Ben is getting married in August! He and his gal have been partners for a few years now; buying a house together and bringing a puppy into their little family in recent months. They are clearly nesting and with their age ripe for making babies, I am not surprised that they are planning a wedding. Actually, I am thrilled that they are planning a wedding. These two love to have fun and I love a good party and a good excuse to go to California!

I woke up with a headache at 3:30 am....Lou, my love, was awake too and rubbed my neck and my back to help my $15 migraine pill work. It took a while to kick in completely. Lou, mercifully had gone back to sleep in the meantime and I didn't wake even enough to know when he got out of bed and went to work. He is usually gone by 7:15 am. The phone rang waking me, it was Katie. She was surprised I was still asleep and offered to hang up and let me get my coffee before calling her back. Since it was almost 10 a.m. I wanted to just get up and make my coffee while I talked with her. It is always a nice way to get going in the morning; a chat with my NYC girl! We got to talking about "mother of the groom" dresses. Since she is the pro on weddings, being the NYC Wedding Photographer, she had some recent pictures to share of some nice mother of the bride/groom dresses. She scrolled through her collection of weddings while we talked and I became more conscious with my coffee. In just a few minutes I had a variety of classy dresses to consider. Cool, now I have some ideas!

Ben called the other night to go over the guest list for our side of the family. I suggested that he invite only those he considers friends and send wedding announcements to the remainder. When I got married to Lou 7 years ago some of the family felt obligated to RSVP attendance, but had no intention of attending...that is really, flippin' expensive, because you order a meal for them and it is a waste of money. Go figure!

So I go online yesterday, google women over 50 that sail and voila! A site pops up for this British gal who is single handed sailing as we speak...round the horn at that! I was totally taken in and intrigued and not jealous at all, really! I was in awe of this woman who at 67 years old would have the guts to do that. I started reading her recent blog posts and thought that if I want to do that alone or even with Lou I need to learn A LOT! I am totally in love with her boat too! She is doing this with sponsors for the Marie Curie Cancer Care in the UK.

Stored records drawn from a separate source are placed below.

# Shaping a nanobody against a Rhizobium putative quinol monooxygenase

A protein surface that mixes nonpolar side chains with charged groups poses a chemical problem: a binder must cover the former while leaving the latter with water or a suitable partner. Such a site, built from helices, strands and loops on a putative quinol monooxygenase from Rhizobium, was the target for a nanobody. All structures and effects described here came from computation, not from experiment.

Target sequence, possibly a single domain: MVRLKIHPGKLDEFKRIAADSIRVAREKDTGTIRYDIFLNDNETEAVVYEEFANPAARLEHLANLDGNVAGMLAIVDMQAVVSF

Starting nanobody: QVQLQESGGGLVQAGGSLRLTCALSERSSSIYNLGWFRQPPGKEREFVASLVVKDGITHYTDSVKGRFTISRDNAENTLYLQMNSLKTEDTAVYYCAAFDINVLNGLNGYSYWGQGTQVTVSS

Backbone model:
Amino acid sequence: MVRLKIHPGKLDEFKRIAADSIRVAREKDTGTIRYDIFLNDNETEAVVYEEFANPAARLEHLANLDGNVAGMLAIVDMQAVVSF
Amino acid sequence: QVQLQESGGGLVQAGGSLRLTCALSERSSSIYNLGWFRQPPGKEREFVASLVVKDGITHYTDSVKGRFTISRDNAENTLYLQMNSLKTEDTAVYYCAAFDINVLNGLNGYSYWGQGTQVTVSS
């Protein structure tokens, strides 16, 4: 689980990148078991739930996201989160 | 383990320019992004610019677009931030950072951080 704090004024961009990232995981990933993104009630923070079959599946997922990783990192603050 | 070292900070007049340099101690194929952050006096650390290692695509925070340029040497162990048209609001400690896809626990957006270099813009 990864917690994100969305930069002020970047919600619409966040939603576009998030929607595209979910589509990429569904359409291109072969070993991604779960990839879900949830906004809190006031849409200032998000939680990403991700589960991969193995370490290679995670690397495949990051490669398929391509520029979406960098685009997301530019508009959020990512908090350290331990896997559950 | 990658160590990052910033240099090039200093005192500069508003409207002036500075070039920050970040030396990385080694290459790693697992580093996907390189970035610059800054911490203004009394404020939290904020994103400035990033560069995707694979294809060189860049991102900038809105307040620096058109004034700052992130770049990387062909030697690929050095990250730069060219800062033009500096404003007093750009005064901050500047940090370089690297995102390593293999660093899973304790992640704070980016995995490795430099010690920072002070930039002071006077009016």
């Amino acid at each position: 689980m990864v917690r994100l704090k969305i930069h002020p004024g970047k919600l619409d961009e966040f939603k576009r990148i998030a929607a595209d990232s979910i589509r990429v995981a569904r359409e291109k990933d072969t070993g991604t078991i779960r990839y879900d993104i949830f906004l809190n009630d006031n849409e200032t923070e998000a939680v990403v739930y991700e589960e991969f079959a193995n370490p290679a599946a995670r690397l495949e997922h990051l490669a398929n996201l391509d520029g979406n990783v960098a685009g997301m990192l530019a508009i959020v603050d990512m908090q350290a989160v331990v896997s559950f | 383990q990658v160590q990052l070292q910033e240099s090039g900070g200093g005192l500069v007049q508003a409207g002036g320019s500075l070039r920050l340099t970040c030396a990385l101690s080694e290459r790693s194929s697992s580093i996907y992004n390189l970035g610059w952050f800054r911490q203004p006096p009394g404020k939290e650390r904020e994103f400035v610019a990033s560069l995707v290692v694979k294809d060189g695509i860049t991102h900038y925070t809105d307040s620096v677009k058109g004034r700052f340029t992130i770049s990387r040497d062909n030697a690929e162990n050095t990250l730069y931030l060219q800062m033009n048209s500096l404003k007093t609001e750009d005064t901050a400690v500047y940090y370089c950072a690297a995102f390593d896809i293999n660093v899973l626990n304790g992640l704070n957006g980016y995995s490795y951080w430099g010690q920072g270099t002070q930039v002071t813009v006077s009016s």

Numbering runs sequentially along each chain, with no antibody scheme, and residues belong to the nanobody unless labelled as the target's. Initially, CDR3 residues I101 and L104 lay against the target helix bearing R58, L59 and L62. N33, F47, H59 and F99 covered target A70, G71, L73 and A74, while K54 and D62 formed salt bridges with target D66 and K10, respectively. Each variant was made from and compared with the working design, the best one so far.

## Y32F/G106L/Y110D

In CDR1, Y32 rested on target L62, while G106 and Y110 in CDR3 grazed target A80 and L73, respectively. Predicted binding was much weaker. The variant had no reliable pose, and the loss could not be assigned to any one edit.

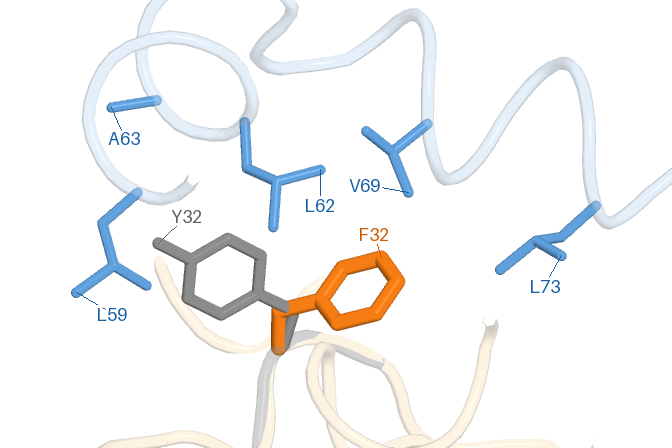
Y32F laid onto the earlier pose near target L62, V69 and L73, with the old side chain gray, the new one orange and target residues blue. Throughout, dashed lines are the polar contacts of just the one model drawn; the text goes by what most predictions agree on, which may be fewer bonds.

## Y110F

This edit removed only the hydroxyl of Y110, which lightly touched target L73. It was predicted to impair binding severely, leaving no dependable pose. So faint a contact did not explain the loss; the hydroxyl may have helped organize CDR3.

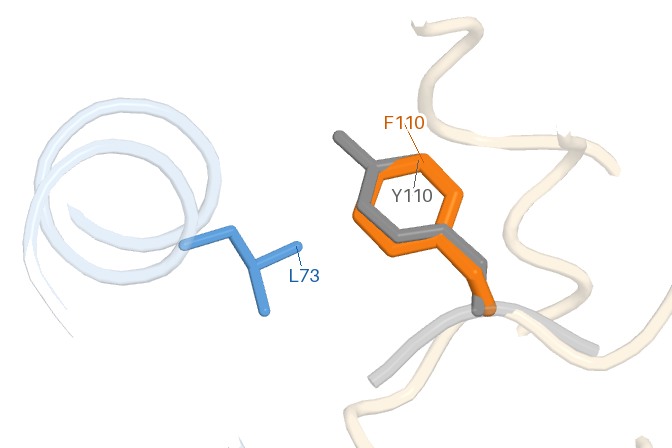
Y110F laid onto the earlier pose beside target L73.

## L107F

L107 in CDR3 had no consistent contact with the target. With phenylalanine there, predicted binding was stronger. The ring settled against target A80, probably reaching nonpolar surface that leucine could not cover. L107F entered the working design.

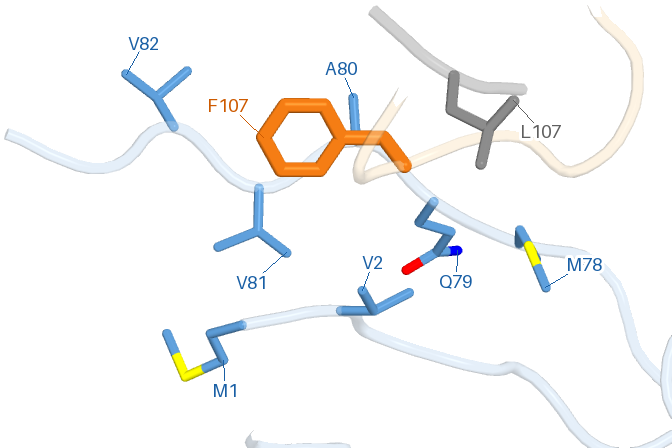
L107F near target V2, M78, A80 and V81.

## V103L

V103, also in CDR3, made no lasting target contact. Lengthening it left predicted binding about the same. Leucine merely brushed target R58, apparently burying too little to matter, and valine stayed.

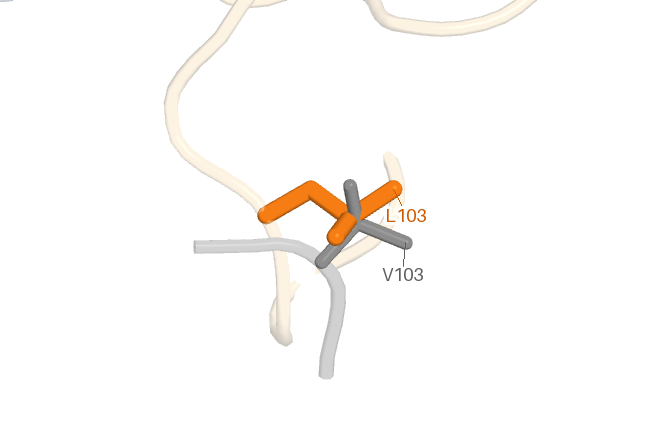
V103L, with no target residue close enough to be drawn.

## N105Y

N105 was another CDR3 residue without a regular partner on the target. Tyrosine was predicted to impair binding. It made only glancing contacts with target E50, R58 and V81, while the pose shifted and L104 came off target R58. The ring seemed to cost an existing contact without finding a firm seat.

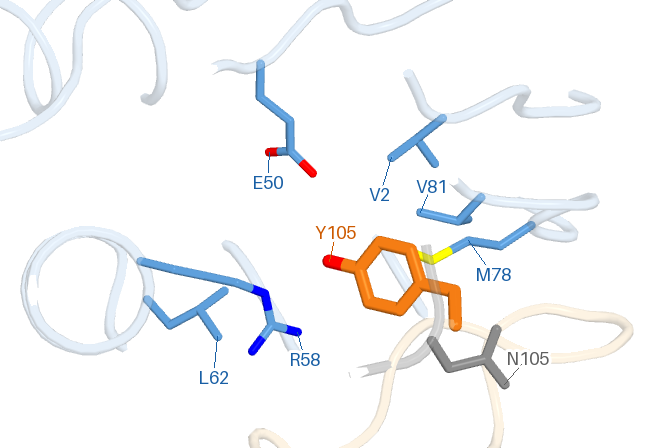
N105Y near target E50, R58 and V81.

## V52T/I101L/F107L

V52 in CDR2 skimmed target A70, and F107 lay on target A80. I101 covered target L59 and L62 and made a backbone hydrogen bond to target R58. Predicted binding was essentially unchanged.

What I thought is that I might get some sailing lessons to begin with and then just let the Universe take me from there. I know, I know that sounds weird, but I really have come to believe that what happens is what is supposed to happen. "The Universe is unfolding as it should." a quote from the Desiderata Poem that I have hanging on my wall. It is less frustrating for me to believe that because it takes the pressure from the "I should have" floggings that are so easy to inflict upon oneself.

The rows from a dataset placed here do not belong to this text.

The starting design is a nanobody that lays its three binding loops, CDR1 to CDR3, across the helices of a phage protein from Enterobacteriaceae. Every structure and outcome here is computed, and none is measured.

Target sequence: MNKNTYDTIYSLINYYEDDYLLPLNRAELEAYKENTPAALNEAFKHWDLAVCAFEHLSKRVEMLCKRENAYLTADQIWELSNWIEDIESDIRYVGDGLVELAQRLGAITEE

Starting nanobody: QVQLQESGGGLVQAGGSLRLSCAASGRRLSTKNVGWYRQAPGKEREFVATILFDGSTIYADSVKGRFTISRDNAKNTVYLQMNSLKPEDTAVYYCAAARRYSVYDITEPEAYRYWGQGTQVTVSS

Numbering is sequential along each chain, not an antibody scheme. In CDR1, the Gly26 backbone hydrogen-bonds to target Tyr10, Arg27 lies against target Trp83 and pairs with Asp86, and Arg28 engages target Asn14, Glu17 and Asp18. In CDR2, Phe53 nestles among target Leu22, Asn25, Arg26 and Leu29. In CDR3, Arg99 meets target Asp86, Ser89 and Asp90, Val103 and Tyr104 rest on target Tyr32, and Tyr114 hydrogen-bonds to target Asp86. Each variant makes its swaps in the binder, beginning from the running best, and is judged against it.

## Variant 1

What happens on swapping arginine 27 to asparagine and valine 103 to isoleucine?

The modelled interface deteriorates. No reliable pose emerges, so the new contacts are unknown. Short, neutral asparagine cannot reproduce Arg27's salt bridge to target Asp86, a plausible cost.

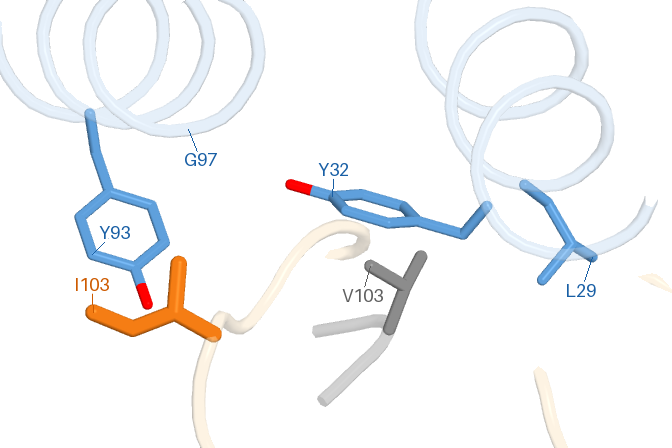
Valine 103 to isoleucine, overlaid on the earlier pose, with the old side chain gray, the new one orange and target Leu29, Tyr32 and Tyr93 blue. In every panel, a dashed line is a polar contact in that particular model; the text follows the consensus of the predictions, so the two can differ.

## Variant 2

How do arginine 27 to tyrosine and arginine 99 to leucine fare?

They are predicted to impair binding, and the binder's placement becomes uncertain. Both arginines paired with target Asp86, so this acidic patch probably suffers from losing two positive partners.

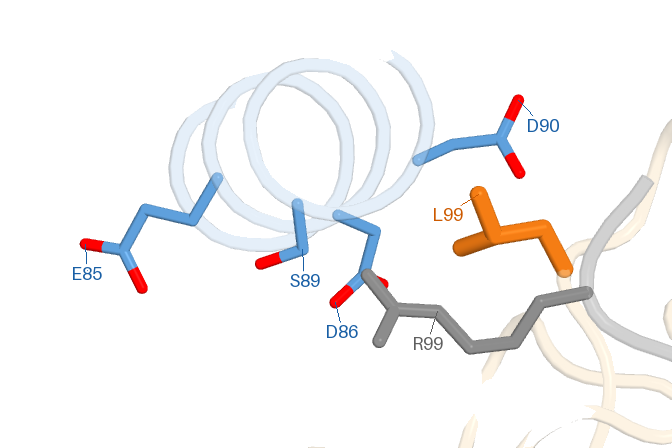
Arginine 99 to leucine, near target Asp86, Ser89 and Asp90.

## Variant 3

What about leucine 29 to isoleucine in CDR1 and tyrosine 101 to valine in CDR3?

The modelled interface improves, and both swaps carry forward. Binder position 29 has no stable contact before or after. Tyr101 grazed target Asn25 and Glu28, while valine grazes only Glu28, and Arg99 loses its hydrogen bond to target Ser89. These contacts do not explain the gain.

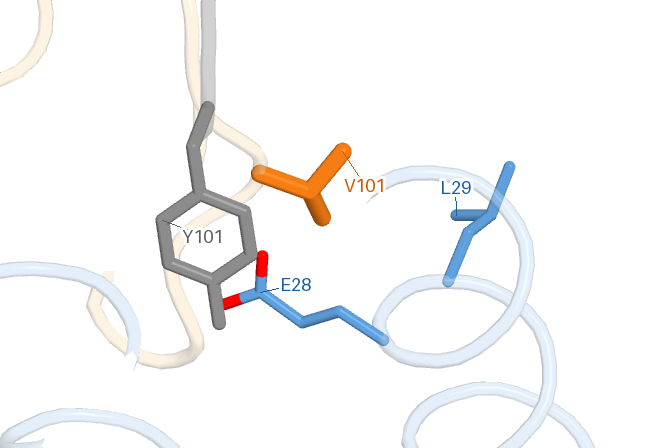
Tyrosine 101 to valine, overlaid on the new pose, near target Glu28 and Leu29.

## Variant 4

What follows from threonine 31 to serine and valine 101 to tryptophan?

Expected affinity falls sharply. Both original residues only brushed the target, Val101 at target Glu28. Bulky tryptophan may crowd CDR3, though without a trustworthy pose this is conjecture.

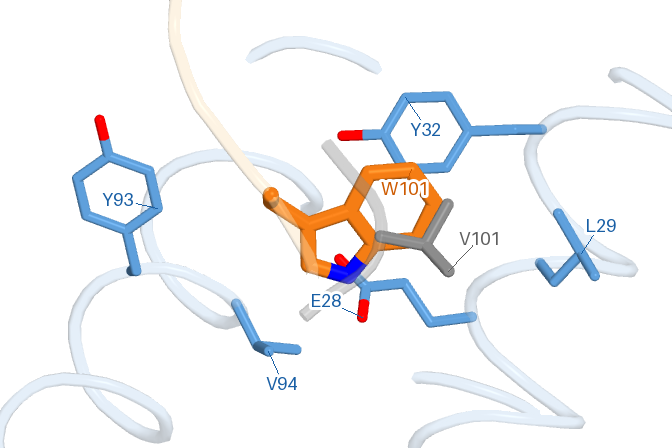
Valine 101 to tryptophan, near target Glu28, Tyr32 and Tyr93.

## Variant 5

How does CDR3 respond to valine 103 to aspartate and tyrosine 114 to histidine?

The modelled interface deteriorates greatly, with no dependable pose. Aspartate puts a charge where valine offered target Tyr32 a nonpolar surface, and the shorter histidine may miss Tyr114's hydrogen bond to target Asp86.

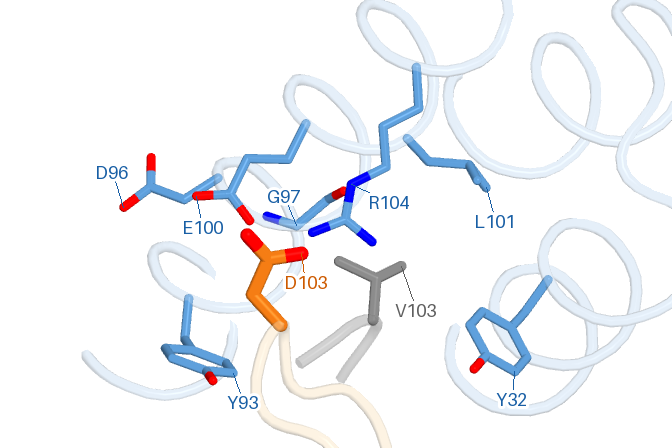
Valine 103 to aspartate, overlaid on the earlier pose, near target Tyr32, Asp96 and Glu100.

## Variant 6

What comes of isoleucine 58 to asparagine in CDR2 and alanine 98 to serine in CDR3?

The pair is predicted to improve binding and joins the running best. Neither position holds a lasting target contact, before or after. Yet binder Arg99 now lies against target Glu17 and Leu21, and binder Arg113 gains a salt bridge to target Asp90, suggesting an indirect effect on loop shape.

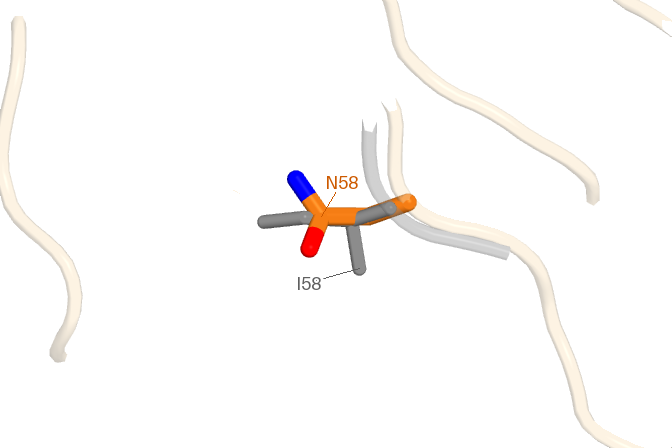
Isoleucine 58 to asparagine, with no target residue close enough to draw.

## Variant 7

There is a woman I had gone to high school with who had done a lot of sailing with her husband; not a complete circumnavigation, but close to it. I think I remember her telling me that they were gone for about 7 years! So cool. I emailed her to get a little information on their boat and if they had gone round The Horn (the southern tip of S. America). They had not. They started in San Diego area and then headed down the west coast of N. and S. America, over to the Marquesas, Australia, South Seas and then Indonesia, across the Atlantic and stopped on the East Coast of the U.S. They just got themselves a new Beneteau they keep in San Diego. They live in Tucson now.

Since this is our 40th anniversary year of graduating from High School Dorothy, my sailing friend, is going to try to get our other classmate Dee to host another St. Bernardine Class of 1971 reunion at her beach house on Balboa Island in California. We have done two other reunions there and it has been a lot of fun!

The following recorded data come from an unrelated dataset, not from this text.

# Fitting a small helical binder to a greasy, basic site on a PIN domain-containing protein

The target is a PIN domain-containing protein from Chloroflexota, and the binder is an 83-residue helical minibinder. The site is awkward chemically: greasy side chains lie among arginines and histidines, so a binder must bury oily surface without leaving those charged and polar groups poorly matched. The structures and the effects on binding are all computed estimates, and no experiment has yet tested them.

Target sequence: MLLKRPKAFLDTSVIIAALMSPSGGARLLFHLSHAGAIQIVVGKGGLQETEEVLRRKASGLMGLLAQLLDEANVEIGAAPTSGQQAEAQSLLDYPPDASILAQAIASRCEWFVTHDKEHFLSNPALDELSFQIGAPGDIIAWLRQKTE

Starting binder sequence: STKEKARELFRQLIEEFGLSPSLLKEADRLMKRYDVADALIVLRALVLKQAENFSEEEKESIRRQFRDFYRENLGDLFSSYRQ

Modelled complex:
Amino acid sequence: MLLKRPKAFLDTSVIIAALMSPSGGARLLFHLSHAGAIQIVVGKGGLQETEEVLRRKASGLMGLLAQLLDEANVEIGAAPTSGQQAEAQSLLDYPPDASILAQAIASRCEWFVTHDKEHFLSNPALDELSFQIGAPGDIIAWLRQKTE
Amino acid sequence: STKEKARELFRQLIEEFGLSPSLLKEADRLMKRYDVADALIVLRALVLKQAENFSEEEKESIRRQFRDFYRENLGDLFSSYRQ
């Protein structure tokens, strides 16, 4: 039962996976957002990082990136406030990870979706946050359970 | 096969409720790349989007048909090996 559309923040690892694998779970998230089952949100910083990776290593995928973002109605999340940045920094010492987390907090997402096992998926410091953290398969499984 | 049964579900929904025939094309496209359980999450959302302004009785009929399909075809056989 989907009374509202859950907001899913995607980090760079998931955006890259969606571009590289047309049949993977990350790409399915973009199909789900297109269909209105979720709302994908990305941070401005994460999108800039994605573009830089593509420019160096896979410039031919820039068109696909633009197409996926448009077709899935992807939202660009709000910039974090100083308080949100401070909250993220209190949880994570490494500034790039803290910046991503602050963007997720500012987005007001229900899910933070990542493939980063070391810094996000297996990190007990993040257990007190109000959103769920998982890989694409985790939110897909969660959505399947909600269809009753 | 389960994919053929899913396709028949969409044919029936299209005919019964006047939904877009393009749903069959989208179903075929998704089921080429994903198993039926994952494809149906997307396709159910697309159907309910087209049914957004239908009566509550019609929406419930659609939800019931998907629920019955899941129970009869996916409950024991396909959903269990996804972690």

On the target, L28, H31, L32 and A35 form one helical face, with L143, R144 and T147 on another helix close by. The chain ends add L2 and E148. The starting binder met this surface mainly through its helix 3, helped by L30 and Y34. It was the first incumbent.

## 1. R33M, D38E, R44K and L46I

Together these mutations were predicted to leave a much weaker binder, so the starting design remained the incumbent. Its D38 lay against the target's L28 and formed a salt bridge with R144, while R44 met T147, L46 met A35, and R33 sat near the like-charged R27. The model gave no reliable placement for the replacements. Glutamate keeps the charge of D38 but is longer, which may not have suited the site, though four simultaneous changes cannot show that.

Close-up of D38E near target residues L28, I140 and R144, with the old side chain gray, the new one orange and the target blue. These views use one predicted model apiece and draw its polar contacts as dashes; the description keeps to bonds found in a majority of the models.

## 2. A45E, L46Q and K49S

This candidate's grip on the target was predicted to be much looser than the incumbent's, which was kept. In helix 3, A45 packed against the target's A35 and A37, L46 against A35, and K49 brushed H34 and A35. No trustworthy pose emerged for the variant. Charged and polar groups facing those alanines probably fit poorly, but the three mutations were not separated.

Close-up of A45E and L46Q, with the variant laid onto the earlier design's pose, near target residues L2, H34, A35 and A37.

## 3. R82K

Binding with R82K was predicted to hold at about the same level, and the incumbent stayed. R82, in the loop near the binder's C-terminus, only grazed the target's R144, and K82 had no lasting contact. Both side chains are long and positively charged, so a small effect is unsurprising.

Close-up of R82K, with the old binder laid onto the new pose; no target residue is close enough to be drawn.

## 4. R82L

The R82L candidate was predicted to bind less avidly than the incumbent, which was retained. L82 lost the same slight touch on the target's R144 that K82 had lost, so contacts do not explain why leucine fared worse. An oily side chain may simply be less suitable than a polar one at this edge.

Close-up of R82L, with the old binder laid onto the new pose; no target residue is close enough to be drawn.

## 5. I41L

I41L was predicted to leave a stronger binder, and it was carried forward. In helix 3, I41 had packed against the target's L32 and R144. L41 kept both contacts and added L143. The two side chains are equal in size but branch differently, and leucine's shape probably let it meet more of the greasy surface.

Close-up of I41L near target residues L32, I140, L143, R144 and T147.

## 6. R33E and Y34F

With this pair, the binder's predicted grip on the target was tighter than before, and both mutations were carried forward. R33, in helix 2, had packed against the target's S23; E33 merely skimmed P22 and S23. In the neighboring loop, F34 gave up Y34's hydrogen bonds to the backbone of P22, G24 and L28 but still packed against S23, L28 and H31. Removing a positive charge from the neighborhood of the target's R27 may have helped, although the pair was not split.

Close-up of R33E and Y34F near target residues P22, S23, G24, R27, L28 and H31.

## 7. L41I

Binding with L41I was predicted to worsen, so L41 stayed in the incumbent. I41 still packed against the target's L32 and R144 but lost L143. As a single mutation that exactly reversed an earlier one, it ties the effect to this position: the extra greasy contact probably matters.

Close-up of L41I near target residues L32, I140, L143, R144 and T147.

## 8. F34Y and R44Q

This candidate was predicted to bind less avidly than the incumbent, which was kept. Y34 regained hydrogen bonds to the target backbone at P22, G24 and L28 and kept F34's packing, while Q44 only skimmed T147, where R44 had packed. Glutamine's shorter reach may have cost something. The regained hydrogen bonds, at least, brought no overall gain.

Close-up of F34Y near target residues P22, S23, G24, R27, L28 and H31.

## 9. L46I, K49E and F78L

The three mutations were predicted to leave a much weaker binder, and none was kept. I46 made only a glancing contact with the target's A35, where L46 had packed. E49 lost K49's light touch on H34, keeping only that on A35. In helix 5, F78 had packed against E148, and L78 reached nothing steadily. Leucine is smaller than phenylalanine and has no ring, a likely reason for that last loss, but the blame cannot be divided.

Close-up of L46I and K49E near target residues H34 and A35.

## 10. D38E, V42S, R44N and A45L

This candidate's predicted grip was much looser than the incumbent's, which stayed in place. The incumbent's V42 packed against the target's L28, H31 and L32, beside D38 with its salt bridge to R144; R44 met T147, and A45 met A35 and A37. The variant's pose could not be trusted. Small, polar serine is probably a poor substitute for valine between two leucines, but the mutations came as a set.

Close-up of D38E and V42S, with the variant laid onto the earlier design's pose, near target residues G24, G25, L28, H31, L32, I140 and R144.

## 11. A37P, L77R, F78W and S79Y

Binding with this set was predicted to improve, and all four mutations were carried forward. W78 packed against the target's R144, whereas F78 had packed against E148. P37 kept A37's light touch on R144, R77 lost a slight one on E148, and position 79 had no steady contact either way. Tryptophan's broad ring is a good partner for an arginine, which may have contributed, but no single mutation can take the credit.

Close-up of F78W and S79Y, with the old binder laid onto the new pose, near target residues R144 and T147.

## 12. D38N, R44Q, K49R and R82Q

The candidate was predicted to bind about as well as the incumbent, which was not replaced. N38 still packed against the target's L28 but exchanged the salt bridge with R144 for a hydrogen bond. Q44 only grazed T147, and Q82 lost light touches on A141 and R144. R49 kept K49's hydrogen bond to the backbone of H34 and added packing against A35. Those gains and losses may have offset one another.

It is hard sometimes to believe all things work together for the good, but I have reached a point in my life where I can look back and see the puzzle pieces fitting together in ways that I could have never designed. I spent a lot of time fretting that they wouldn't fit, but I didn't actually make them fit together. There is something much larger than myself that makes that happen and I am relieved that I have come to understand that in a very immature sort of way. That immaturity can grow so I don't even put too much energy into worrying about it all. I have things that the Universe wants me to do. If I am jealous of someone it is because I am not doing what I should be doing. That is all. There isn't a product from jealousy, it is only a directional signal that points to the very thing that needs attending to. It is comforting to know that is what that feeling is, otherwise it is all consuming with confusion and anger; a result of immobilization from fear! I refuse to be a victim of that.